• _Task prompt_:
Would you transcribe the entries below, beginning at the line with "Interviewer: Next come" and ending after the line with "Interviewer: Binder L69", exactly, with no picture and nothing more?

• _Input for this task_:

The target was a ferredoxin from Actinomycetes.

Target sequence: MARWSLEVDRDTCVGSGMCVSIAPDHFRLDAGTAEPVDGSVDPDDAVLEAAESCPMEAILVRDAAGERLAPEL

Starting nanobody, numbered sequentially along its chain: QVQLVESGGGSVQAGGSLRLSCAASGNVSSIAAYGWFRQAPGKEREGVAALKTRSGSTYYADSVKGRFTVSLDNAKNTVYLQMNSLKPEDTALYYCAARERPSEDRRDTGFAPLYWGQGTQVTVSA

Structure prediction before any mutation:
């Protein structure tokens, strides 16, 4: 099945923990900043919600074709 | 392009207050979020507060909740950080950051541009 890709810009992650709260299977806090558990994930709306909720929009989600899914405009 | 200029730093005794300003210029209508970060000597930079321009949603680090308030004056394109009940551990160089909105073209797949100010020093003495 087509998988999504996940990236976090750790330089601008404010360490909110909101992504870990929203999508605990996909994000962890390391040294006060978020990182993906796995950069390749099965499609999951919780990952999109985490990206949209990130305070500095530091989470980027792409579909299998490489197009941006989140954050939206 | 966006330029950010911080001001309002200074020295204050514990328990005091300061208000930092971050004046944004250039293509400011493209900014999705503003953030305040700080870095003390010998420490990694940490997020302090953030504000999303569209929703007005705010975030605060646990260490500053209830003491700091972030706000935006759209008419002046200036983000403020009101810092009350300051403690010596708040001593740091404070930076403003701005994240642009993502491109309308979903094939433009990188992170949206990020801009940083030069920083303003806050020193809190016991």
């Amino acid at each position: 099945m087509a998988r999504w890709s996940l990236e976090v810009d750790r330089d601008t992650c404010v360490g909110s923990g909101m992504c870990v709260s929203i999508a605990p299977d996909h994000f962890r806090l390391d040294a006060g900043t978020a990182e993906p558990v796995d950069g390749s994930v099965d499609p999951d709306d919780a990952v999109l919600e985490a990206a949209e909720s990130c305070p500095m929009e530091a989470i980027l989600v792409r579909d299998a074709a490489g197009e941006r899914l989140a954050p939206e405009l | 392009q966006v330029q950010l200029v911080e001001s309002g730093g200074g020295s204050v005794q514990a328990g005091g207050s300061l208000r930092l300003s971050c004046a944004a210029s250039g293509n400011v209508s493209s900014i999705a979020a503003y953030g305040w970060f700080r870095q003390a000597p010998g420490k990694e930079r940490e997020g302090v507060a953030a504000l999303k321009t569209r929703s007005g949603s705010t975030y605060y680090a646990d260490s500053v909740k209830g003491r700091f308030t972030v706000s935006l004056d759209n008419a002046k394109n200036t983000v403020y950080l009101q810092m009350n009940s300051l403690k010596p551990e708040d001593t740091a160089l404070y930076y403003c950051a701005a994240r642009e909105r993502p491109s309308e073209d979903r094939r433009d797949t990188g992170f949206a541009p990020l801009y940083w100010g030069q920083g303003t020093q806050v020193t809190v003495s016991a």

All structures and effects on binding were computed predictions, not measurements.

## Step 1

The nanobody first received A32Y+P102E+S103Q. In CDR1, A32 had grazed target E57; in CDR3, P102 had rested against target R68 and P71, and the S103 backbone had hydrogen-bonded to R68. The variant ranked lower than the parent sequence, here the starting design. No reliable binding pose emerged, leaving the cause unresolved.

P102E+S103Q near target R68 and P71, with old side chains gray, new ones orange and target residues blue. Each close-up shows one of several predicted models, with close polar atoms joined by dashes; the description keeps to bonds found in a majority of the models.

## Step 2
---
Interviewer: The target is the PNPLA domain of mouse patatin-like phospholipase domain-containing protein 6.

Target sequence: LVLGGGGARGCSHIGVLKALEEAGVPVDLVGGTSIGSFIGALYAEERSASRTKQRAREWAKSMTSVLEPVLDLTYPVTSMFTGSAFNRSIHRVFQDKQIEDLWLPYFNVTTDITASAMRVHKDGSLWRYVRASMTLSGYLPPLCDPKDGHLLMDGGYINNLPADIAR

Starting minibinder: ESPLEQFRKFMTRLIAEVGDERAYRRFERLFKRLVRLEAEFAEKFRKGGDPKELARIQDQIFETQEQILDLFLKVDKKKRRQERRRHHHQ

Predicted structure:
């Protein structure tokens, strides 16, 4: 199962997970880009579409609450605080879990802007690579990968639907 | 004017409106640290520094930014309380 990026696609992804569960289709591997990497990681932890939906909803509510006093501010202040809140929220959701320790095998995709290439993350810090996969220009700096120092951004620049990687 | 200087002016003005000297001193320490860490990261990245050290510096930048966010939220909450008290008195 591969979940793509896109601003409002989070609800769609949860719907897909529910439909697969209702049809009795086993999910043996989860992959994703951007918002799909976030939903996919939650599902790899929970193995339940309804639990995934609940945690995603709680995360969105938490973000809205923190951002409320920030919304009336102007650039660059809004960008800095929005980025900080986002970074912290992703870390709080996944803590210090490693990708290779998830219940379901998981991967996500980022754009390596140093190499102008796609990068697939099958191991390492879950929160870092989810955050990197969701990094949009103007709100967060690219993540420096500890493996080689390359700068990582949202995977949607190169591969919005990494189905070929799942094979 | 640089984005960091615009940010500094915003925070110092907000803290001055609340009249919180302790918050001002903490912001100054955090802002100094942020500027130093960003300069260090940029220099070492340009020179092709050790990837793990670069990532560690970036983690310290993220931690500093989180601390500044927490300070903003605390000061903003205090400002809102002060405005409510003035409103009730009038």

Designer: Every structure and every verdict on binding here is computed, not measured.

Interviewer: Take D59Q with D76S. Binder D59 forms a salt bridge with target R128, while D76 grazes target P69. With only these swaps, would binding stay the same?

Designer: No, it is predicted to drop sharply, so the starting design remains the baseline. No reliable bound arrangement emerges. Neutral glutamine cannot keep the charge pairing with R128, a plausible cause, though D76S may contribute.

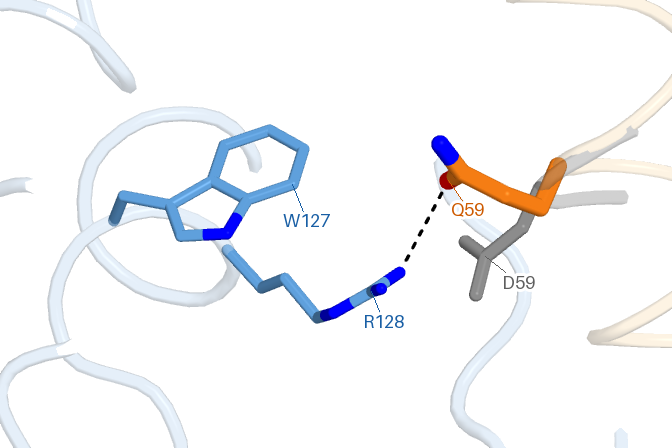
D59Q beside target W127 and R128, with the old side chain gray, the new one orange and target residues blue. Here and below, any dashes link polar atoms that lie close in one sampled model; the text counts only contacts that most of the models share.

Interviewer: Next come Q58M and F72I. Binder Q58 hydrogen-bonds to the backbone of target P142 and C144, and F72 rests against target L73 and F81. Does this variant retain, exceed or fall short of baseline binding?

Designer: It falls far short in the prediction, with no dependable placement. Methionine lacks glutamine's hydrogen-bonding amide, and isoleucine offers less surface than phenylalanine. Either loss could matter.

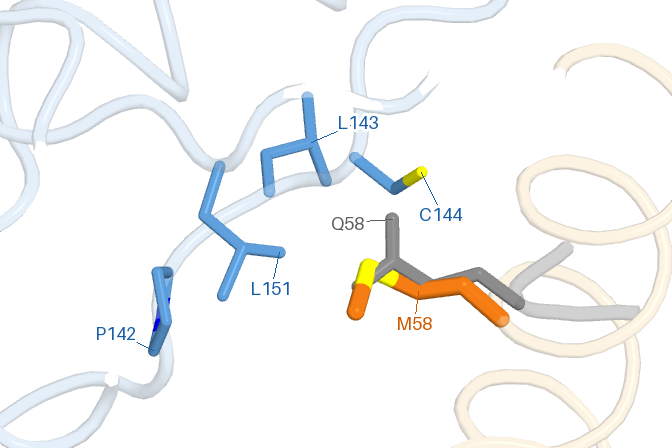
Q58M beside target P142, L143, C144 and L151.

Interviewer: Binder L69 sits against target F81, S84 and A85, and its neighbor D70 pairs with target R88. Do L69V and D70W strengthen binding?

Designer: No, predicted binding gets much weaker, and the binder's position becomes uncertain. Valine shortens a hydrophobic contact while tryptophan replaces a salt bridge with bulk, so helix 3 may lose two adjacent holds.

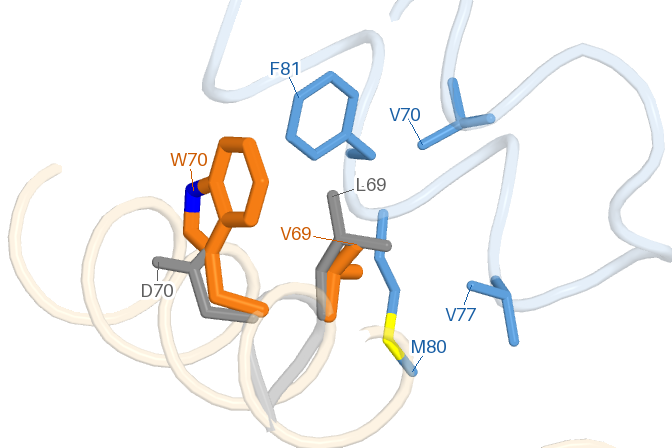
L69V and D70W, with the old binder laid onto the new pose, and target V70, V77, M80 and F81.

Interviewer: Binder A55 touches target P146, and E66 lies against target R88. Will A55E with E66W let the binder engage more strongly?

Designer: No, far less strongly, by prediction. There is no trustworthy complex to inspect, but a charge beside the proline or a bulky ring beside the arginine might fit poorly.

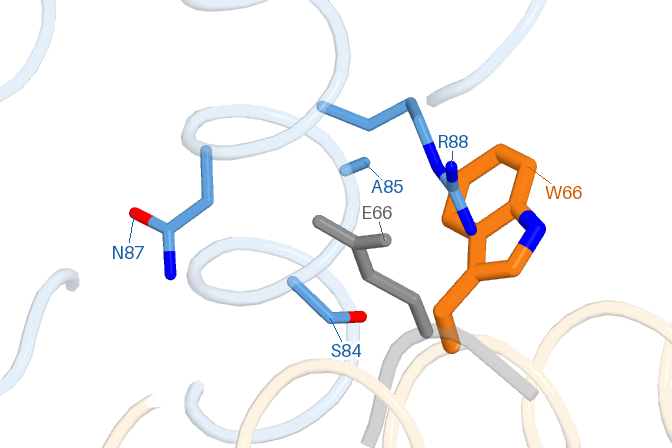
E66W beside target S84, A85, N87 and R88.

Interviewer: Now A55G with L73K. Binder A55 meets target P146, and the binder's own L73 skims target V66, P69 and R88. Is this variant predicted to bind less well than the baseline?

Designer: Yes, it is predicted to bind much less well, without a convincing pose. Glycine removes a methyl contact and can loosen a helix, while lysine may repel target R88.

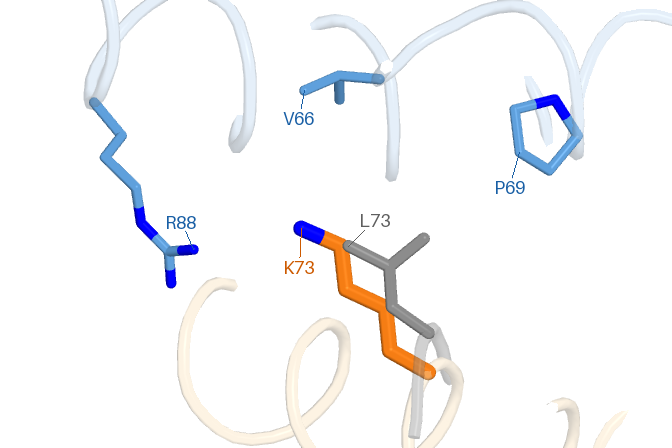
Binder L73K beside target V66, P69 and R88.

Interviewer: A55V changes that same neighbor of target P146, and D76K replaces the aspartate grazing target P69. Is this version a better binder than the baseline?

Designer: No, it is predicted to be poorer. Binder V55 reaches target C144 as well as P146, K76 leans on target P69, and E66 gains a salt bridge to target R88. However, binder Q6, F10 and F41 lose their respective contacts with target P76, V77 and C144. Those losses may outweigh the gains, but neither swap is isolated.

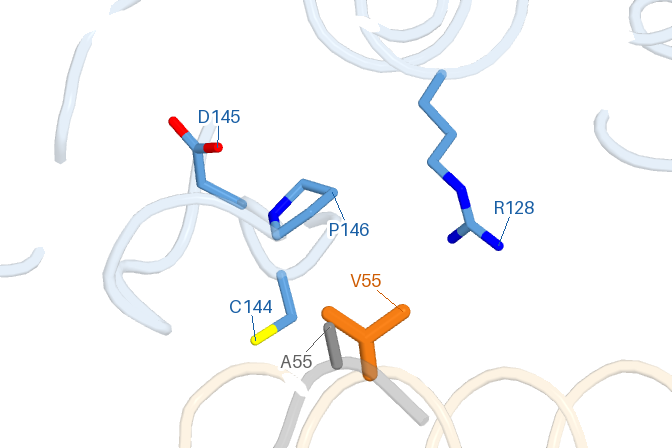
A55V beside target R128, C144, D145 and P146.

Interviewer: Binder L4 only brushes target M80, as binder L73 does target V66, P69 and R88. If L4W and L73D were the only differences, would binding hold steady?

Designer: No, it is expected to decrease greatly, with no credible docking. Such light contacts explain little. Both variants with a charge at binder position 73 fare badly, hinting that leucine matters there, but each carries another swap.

• _Response box_:
Interviewer: Next come Q58M and F72I. Binder Q58 hydrogen-bonds to the backbone of target P142 and C144, and F72 rests against target L73 and F81. Does this variant retain, exceed or fall short of baseline binding?

Designer: It falls far short in the prediction, with no dependable placement. Methionine lacks glutamine's hydrogen-bonding amide, and isoleucine offers less surface than phenylalanine. Either loss could matter.

Q58M beside target P142, L143, C144 and L151.

Interviewer: Binder L69 sits against target F81, S84 and A85, and its neighbor D70 pairs with target R88. Do L69V and D70W strengthen binding?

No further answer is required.